§ **The task**: The entries that follow should be reproduced exactly, with no images carried over.

§ **Dataset extract**:
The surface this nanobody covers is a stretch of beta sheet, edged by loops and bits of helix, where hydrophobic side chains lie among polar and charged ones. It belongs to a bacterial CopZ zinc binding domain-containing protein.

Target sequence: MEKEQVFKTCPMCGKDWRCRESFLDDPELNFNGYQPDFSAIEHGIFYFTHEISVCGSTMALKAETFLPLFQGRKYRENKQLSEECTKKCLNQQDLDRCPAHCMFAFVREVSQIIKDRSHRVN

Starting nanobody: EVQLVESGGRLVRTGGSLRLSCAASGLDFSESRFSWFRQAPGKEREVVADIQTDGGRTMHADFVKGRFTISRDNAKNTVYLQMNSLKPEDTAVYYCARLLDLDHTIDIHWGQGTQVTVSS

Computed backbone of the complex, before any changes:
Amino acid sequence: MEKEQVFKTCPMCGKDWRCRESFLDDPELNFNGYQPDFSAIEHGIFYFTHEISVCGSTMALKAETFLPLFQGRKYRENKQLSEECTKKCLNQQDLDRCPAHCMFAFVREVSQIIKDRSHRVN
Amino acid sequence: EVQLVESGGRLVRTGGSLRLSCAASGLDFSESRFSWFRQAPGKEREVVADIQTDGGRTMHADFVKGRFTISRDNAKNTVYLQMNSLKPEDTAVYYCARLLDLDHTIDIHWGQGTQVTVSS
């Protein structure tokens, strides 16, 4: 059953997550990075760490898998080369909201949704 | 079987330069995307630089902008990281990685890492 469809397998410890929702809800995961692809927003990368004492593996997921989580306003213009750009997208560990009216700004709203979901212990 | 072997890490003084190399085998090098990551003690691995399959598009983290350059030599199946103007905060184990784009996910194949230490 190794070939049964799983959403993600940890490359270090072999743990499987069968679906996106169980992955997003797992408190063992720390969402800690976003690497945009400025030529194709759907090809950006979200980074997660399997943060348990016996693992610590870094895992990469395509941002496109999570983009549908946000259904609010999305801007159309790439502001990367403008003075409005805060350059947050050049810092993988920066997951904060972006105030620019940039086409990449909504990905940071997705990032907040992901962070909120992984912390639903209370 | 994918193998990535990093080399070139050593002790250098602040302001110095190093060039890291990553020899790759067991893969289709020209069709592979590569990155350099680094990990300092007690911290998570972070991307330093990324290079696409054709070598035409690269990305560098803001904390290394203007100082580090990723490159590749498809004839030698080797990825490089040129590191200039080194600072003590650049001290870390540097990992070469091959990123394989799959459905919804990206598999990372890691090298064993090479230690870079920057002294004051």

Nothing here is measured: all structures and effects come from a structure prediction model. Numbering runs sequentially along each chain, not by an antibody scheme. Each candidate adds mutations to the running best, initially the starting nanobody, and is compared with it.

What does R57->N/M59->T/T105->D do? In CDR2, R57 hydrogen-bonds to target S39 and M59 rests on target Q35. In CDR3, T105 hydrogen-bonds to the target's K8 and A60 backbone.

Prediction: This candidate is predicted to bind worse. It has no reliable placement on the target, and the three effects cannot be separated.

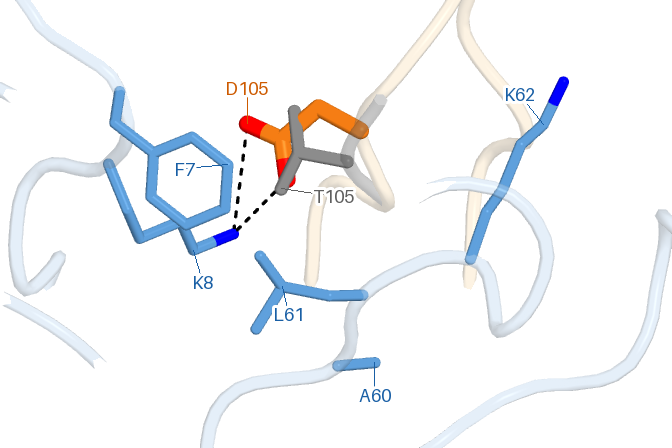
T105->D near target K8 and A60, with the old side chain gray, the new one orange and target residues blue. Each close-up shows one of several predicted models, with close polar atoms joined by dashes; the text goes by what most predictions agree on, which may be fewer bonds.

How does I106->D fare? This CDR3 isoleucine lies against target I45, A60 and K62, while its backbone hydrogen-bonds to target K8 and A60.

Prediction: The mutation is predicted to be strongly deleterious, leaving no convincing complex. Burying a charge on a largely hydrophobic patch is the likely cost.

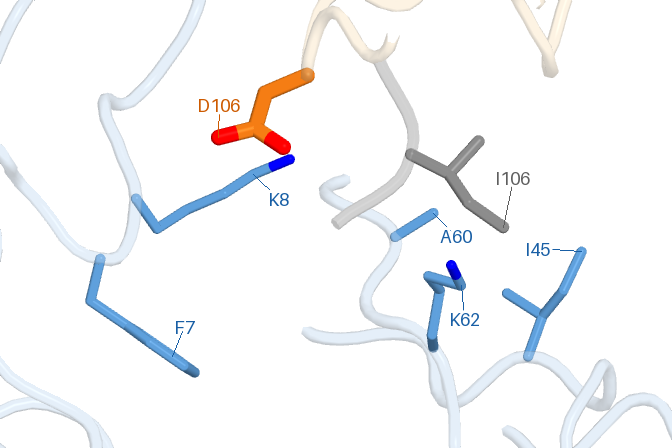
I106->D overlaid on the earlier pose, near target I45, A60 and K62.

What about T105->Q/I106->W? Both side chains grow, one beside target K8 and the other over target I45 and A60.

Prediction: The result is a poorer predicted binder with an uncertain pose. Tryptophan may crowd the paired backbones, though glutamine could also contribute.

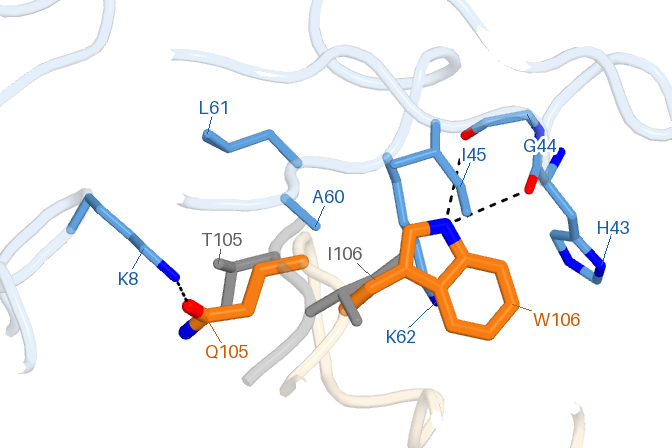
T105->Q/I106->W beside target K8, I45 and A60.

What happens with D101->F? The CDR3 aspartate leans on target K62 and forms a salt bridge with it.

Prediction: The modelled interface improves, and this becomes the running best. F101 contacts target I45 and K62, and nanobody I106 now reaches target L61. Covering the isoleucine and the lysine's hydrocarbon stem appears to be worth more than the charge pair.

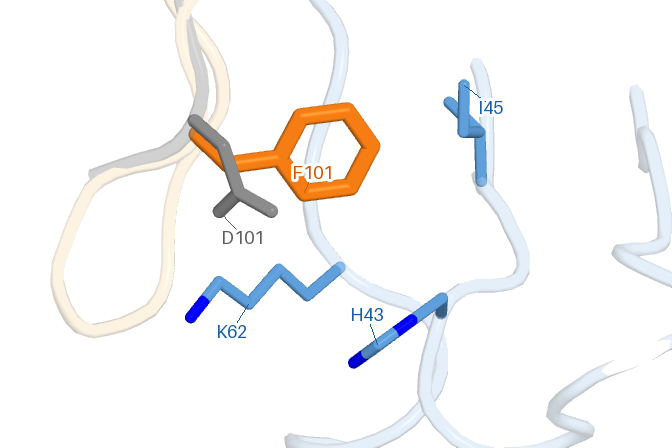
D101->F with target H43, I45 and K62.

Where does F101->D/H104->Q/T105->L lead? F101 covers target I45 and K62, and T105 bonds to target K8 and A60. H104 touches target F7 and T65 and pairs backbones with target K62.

§ **Output for this task**:
The surface this nanobody covers is a stretch of beta sheet, edged by loops and bits of helix, where hydrophobic side chains lie among polar and charged ones. It belongs to a bacterial CopZ zinc binding domain-containing protein.

Target sequence: MEKEQVFKTCPMCGKDWRCRESFLDDPELNFNGYQPDFSAIEHGIFYFTHEISVCGSTMALKAETFLPLFQGRKYRENKQLSEECTKKCLNQQDLDRCPAHCMFAFVREVSQIIKDRSHRVN

Starting nanobody: EVQLVESGGRLVRTGGSLRLSCAASGLDFSESRFSWFRQAPGKEREVVADIQTDGGRTMHADFVKGRFTISRDNAKNTVYLQMNSLKPEDTAVYYCARLLDLDHTIDIHWGQGTQVTVSS

Computed backbone of the complex, before any changes:
Amino acid sequence: MEKEQVFKTCPMCGKDWRCRESFLDDPELNFNGYQPDFSAIEHGIFYFTHEISVCGSTMALKAETFLPLFQGRKYRENKQLSEECTKKCLNQQDLDRCPAHCMFAFVREVSQIIKDRSHRVN
Amino acid sequence: EVQLVESGGRLVRTGGSLRLSCAASGLDFSESRFSWFRQAPGKEREVVADIQTDGGRTMHADFVKGRFTISRDNAKNTVYLQMNSLKPEDTAVYYCARLLDLDHTIDIHWGQGTQVTVSS
């Protein structure tokens, strides 16, 4: 059953997550990075760490898998080369909201949704 | 079987330069995307630089902008990281990685890492 469809397998410890929702809800995961692809927003990368004492593996997921989580306003213009750009997208560990009216700004709203979901212990 | 072997890490003084190399085998090098990551003690691995399959598009983290350059030599199946103007905060184990784009996910194949230490 190794070939049964799983959403993600940890490359270090072999743990499987069968679906996106169980992955997003797992408190063992720390969402800690976003690497945009400025030529194709759907090809950006979200980074997660399997943060348990016996693992610590870094895992990469395509941002496109999570983009549908946000259904609010999305801007159309790439502001990367403008003075409005805060350059947050050049810092993988920066997951904060972006105030620019940039086409990449909504990905940071997705990032907040992901962070909120992984912390639903209370 | 994918193998990535990093080399070139050593002790250098602040302001110095190093060039890291990553020899790759067991893969289709020209069709592979590569990155350099680094990990300092007690911290998570972070991307330093990324290079696409054709070598035409690269990305560098803001904390290394203007100082580090990723490159590749498809004839030698080797990825490089040129590191200039080194600072003590650049001290870390540097990992070469091959990123394989799959459905919804990206598999990372890691090298064993090479230690870079920057002294004051």

Nothing here is measured: all structures and effects come from a structure prediction model. Numbering runs sequentially along each chain, not by an antibody scheme. Each candidate adds mutations to the running best, initially the starting nanobody, and is compared with it.

What does R57->N/M59->T/T105->D do? In CDR2, R57 hydrogen-bonds to target S39 and M59 rests on target Q35. In CDR3, T105 hydrogen-bonds to the target's K8 and A60 backbone.

Prediction: This candidate is predicted to bind worse. It has no reliable placement on the target, and the three effects cannot be separated.

T105->D near target K8 and A60, with the old side chain gray, the new one orange and target residues blue. Each close-up shows one of several predicted models, with close polar atoms joined by dashes; the text goes by what most predictions agree on, which may be fewer bonds.

How does I106->D fare? This CDR3 isoleucine lies against target I45, A60 and K62, while its backbone hydrogen-bonds to target K8 and A60.

Prediction: The mutation is predicted to be strongly deleterious, leaving no convincing complex. Burying a charge on a largely hydrophobic patch is the likely cost.

I106->D overlaid on the earlier pose, near target I45, A60 and K62.

What about T105->Q/I106->W? Both side chains grow, one beside target K8 and the other over target I45 and A60.

Prediction: The result is a poorer predicted binder with an uncertain pose. Tryptophan may crowd the paired backbones, though glutamine could also contribute.

T105->Q/I106->W beside target K8, I45 and A60.

What happens with D101->F? The CDR3 aspartate leans on target K62 and forms a salt bridge with it.

Prediction: The modelled interface improves, and this becomes the running best. F101 contacts target I45 and K62, and nanobody I106 now reaches target L61. Covering the isoleucine and the lysine's hydrocarbon stem appears to be worth more than the charge pair.

D101->F with target H43, I45 and K62.

Where does F101->D/H104->Q/T105->L lead? F101 covers target I45 and K62, and T105 bonds to target K8 and A60. H104 touches target F7 and T65 and pairs backbones with target K62.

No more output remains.